--- Data for processing ---

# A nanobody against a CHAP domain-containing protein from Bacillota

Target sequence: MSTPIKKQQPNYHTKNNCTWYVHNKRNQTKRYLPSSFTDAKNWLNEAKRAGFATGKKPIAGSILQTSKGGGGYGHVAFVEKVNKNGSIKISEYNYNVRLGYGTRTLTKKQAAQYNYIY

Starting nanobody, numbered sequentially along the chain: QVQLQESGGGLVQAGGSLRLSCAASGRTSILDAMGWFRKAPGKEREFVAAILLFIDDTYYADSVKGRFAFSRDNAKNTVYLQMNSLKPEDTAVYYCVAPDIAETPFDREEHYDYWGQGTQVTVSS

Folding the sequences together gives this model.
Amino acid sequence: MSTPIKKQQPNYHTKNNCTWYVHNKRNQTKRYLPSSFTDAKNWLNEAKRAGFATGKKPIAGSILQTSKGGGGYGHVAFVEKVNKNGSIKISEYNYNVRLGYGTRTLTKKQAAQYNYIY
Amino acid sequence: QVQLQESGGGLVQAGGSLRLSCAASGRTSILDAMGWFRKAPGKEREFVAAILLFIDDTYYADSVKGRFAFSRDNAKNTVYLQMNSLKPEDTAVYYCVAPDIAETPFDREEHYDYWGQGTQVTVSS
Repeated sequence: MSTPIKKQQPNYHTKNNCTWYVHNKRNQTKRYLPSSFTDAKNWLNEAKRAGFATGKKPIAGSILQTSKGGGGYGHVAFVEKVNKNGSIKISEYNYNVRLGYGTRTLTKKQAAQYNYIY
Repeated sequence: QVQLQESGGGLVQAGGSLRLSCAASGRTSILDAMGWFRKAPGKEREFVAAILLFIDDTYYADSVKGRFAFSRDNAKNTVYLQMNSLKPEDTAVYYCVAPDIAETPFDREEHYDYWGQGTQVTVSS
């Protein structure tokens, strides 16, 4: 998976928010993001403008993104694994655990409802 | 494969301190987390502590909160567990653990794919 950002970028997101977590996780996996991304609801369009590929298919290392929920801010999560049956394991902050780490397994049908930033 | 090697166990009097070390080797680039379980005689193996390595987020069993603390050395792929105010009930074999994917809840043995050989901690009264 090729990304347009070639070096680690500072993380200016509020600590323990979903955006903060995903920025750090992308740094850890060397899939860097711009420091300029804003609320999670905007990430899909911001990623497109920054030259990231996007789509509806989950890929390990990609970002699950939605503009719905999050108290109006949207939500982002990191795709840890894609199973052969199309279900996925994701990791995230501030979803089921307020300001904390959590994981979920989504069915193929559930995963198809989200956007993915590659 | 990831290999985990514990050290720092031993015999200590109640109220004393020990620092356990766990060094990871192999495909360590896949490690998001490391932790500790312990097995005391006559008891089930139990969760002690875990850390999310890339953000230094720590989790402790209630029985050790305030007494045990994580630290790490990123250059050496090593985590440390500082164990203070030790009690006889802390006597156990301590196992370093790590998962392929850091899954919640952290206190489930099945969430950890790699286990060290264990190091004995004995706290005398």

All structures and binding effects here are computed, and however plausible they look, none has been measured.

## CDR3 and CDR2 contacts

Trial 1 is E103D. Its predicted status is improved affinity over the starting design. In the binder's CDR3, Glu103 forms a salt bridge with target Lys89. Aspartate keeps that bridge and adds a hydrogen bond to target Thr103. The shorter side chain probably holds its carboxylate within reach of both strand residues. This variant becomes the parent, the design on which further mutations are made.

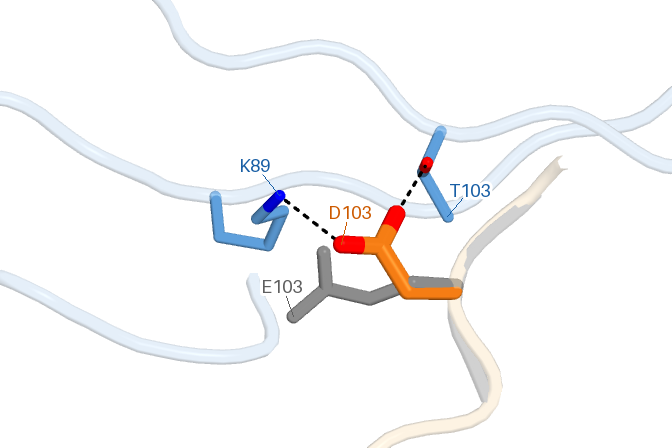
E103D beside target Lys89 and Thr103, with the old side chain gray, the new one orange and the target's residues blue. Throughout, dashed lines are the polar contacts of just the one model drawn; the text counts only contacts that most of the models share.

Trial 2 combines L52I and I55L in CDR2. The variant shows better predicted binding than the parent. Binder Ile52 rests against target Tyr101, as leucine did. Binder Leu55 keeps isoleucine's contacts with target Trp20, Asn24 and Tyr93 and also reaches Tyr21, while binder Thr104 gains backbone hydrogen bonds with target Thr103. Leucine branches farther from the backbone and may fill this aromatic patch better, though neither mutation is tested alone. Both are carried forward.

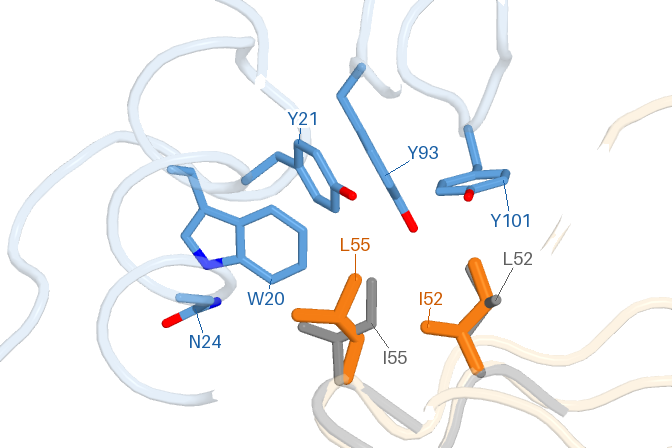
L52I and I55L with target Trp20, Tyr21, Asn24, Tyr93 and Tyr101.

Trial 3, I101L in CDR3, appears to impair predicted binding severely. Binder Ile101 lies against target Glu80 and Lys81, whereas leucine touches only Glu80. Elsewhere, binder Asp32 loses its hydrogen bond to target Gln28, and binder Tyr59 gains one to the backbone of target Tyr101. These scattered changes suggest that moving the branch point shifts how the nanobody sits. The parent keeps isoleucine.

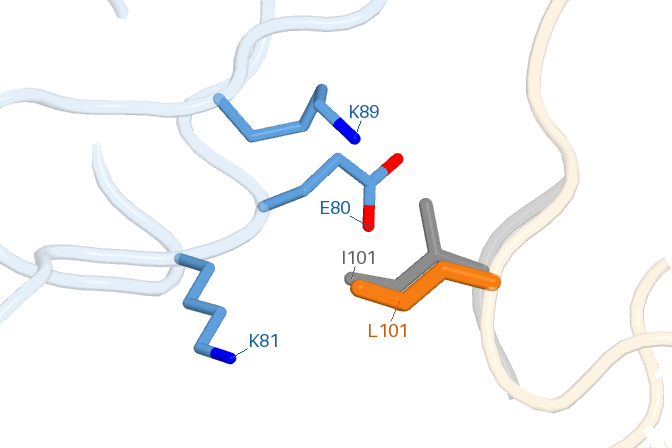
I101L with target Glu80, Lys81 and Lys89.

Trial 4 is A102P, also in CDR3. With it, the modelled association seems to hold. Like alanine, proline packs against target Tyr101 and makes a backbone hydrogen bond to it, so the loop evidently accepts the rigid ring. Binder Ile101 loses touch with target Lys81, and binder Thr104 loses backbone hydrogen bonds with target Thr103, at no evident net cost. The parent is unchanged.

---
--- Data for processing ---

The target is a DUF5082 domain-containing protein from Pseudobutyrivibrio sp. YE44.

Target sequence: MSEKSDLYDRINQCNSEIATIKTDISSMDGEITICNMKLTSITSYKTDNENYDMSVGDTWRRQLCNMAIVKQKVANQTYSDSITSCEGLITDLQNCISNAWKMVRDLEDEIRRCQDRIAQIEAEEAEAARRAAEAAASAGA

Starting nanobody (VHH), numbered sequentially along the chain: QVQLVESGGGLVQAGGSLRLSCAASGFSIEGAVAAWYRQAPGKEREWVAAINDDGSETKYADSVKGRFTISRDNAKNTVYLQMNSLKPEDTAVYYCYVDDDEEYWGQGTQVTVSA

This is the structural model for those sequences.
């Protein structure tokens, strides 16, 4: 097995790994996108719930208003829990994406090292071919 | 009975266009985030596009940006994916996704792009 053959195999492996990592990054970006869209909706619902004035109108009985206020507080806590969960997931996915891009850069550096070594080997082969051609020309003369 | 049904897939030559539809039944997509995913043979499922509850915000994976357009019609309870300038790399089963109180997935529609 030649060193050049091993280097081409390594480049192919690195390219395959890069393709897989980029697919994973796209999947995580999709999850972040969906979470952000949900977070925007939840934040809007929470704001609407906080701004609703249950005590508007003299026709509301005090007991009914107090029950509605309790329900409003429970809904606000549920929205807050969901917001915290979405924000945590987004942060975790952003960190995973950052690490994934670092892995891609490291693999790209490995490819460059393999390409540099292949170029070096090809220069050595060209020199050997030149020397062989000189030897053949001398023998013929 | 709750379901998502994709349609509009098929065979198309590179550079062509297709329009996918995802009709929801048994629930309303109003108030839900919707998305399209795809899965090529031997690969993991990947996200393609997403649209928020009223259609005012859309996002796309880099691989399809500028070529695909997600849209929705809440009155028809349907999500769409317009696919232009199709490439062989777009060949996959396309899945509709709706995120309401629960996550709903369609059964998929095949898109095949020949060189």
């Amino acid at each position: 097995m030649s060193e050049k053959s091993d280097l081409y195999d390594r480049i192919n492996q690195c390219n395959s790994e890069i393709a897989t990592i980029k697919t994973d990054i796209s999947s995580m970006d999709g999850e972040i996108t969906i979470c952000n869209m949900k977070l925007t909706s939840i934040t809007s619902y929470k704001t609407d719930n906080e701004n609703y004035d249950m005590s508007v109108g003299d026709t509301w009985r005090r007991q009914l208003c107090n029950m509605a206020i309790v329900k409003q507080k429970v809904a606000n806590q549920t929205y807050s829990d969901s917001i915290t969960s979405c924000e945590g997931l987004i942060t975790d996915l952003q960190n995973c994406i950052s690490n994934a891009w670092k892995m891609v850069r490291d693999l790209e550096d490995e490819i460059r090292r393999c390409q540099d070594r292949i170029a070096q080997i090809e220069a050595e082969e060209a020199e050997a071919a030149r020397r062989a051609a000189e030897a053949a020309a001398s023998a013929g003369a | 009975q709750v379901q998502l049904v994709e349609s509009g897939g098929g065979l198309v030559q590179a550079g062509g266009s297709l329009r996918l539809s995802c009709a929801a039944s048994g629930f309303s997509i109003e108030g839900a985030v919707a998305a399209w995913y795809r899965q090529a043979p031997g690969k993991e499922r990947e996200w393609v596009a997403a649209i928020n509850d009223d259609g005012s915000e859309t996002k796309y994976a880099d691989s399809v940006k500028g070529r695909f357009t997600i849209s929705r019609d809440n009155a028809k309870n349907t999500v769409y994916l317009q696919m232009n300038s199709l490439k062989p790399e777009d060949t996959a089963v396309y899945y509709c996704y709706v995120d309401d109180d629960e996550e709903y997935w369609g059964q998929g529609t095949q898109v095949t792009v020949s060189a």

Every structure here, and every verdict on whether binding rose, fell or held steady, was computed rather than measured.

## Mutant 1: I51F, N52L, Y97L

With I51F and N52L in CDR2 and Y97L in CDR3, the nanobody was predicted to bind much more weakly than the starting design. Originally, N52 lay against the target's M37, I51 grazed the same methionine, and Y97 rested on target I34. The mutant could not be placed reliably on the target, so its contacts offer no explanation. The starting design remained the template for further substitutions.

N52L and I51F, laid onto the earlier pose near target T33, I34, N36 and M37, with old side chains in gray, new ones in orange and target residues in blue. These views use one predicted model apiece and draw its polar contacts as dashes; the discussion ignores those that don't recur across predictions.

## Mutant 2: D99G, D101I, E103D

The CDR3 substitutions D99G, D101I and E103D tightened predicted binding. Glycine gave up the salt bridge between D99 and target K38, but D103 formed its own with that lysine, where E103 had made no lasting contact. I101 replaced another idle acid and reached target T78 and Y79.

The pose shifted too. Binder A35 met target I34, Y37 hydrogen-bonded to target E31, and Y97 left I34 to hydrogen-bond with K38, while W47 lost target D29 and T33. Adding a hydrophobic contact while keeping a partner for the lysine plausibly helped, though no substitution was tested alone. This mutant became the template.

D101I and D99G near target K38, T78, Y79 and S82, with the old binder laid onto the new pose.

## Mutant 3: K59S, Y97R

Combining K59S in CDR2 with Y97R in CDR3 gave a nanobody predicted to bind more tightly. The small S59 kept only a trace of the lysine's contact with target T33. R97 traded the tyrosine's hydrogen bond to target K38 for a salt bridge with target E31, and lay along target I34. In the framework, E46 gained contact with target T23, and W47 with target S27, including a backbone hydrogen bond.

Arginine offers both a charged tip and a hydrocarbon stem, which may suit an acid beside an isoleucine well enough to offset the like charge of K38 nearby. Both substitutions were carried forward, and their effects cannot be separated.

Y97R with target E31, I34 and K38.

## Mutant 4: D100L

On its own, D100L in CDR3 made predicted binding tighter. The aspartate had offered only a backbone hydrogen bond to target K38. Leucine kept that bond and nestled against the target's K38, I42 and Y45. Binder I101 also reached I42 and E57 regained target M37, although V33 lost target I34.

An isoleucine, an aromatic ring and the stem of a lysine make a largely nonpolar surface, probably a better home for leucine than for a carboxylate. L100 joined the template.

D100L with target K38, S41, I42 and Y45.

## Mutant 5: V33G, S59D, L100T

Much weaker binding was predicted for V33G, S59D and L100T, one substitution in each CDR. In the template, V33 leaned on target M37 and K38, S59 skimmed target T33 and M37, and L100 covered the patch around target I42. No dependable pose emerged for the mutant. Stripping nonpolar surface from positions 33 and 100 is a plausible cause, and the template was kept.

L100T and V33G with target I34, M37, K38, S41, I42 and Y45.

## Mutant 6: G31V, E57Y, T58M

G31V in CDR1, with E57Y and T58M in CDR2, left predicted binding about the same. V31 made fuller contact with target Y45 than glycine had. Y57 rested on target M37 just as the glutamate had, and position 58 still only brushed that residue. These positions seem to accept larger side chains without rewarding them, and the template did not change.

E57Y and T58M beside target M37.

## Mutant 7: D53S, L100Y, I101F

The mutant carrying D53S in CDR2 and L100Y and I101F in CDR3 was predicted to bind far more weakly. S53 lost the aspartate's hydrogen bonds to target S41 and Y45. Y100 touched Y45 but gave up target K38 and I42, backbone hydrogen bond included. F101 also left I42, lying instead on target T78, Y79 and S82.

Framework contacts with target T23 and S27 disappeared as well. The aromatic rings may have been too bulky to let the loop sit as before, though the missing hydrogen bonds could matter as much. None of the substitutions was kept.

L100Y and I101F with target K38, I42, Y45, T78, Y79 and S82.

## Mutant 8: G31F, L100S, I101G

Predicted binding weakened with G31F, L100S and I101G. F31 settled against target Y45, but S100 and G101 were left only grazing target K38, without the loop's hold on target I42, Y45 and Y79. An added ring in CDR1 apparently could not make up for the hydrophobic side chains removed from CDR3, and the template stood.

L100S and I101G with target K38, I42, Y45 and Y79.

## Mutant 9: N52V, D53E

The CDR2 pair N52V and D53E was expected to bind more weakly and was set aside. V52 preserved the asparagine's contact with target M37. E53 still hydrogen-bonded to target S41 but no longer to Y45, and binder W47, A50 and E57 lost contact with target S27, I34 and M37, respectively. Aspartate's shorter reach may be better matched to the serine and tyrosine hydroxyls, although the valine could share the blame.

---

The task:
An exact copy of the lines above, from the one containing "# A nanobody" through the one containing "Folding the sequences", is the whole of the answer.

Answer to this problem:
# A nanobody against a CHAP domain-containing protein from Bacillota

Target sequence: MSTPIKKQQPNYHTKNNCTWYVHNKRNQTKRYLPSSFTDAKNWLNEAKRAGFATGKKPIAGSILQTSKGGGGYGHVAFVEKVNKNGSIKISEYNYNVRLGYGTRTLTKKQAAQYNYIY

Starting nanobody, numbered sequentially along the chain: QVQLQESGGGLVQAGGSLRLSCAASGRTSILDAMGWFRKAPGKEREFVAAILLFIDDTYYADSVKGRFAFSRDNAKNTVYLQMNSLKPEDTAVYYCVAPDIAETPFDREEHYDYWGQGTQVTVSS

Folding the sequences together gives this model.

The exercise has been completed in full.